*** Begin section ***

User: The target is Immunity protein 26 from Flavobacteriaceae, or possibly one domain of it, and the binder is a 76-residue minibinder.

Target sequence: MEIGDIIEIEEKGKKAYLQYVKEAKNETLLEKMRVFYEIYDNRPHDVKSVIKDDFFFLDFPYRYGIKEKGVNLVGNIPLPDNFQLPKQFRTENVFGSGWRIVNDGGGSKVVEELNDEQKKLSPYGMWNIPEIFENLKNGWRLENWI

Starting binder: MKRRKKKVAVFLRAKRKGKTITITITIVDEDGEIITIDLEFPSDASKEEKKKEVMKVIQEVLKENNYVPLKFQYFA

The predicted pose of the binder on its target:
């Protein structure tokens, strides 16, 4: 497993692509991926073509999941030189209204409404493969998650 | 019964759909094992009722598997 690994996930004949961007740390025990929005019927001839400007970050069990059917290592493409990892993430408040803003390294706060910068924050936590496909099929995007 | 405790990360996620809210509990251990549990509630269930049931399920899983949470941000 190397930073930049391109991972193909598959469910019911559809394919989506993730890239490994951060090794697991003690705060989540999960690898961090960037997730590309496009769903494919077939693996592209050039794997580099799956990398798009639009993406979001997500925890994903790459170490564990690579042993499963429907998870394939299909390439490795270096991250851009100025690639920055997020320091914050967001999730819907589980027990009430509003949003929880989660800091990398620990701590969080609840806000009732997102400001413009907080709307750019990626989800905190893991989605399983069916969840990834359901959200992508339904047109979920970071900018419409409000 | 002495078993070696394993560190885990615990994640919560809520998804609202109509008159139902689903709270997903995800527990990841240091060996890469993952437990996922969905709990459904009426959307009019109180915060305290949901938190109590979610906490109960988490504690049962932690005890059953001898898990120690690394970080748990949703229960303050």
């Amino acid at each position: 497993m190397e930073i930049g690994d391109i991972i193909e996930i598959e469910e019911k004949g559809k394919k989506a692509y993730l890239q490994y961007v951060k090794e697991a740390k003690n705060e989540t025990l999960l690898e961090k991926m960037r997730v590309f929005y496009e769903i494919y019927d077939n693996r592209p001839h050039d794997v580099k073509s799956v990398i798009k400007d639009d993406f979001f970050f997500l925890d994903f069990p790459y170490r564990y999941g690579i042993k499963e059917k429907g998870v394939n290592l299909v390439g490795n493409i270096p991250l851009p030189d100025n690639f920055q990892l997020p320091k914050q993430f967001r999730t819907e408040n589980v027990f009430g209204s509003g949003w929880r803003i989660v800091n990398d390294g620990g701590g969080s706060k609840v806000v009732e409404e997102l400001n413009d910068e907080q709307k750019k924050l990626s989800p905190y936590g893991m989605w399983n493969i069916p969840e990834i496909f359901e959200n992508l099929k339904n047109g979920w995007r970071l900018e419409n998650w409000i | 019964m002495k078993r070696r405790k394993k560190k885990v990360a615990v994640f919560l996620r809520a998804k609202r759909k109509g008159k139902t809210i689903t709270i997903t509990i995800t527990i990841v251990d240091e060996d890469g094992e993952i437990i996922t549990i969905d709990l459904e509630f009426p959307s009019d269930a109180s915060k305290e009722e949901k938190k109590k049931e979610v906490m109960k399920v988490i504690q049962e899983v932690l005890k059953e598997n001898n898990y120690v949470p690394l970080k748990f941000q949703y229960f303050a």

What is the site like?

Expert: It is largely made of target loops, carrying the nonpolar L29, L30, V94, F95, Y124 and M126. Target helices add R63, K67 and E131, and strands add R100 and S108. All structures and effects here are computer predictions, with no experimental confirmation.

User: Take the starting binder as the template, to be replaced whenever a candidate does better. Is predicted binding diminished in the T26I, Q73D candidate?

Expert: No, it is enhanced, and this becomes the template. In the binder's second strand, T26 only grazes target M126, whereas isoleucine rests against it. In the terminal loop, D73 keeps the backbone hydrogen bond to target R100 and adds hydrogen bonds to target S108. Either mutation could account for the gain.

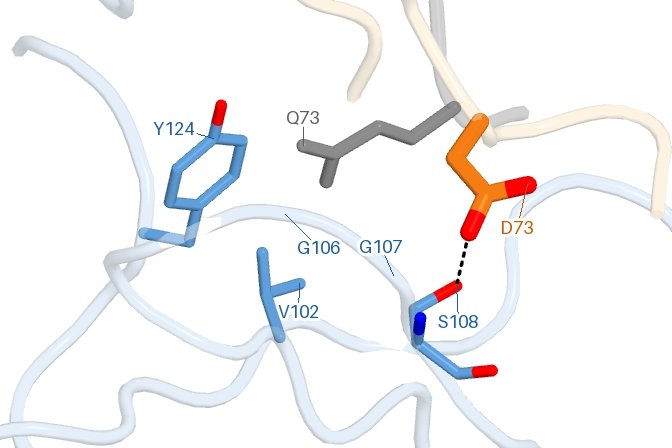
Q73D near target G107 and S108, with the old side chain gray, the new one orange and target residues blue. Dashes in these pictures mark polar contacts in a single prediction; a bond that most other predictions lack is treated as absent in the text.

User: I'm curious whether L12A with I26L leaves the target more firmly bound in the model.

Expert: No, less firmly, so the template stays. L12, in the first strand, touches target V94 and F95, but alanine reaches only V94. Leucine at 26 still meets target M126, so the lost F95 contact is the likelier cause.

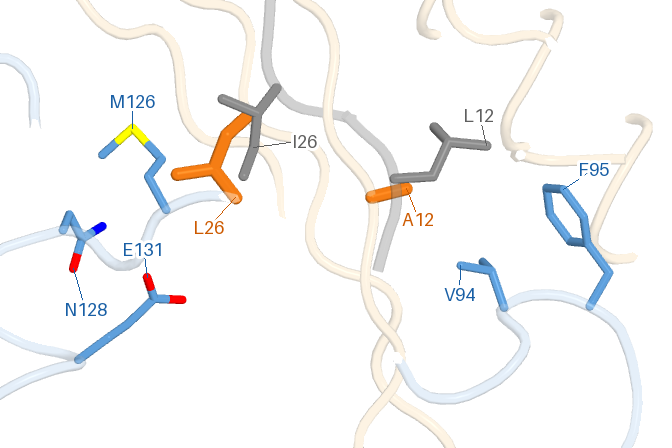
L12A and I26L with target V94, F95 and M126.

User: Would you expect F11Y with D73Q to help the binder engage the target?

*** End section ***

--- Problem details ---
Return each line exactly, beginning at the start of the material above and ending at the line that includes "structure tokens, strides", with both of those kept.

--- Written answer ---
User: The target is Immunity protein 26 from Flavobacteriaceae, or possibly one domain of it, and the binder is a 76-residue minibinder.

Target sequence: MEIGDIIEIEEKGKKAYLQYVKEAKNETLLEKMRVFYEIYDNRPHDVKSVIKDDFFFLDFPYRYGIKEKGVNLVGNIPLPDNFQLPKQFRTENVFGSGWRIVNDGGGSKVVEELNDEQKKLSPYGMWNIPEIFENLKNGWRLENWI

Starting binder: MKRRKKKVAVFLRAKRKGKTITITITIVDEDGEIITIDLEFPSDASKEEKKKEVMKVIQEVLKENNYVPLKFQYFA

The predicted pose of the binder on its target:
């Protein structure tokens, strides 16, 4: 497993692509991926073509999941030189209204409404493969998650 | 019964759909094992009722598997 690994996930004949961007740390025990929005019927001839400007970050069990059917290592493409990892993430408040803003390294706060910068924050936590496909099929995007 | 405790990360996620809210509990251990549990509630269930049931399920899983949470941000 190397930073930049391109991972193909598959469910019911559809394919989506993730890239490994951060090794697991003690705060989540999960690898961090960037997730590309496009769903494919077939693996592209050039794997580099799956990398798009639009993406979001997500925890994903790459170490564990690579042993499963429907998870394939299909390439490795270096991250851009100025690639920055997020320091914050967001999730819907589980027990009430509003949003929880989660800091990398620990701590969080609840806000009732997102400001413009907080709307750019990626989800905190893991989605399983069916969840990834359901959200992508339904047109979920970071900018419409409000 | 002495078993070696394993560190885990615990994640919560809520998804609202109509008159139902689903709270997903995800527990990841240091060996890469993952437990996922969905709990459904009426959307009019109180915060305290949901938190109590979610906490109960988490504690049962932690005890059953001898898990120690690394970080748990949703229960303050």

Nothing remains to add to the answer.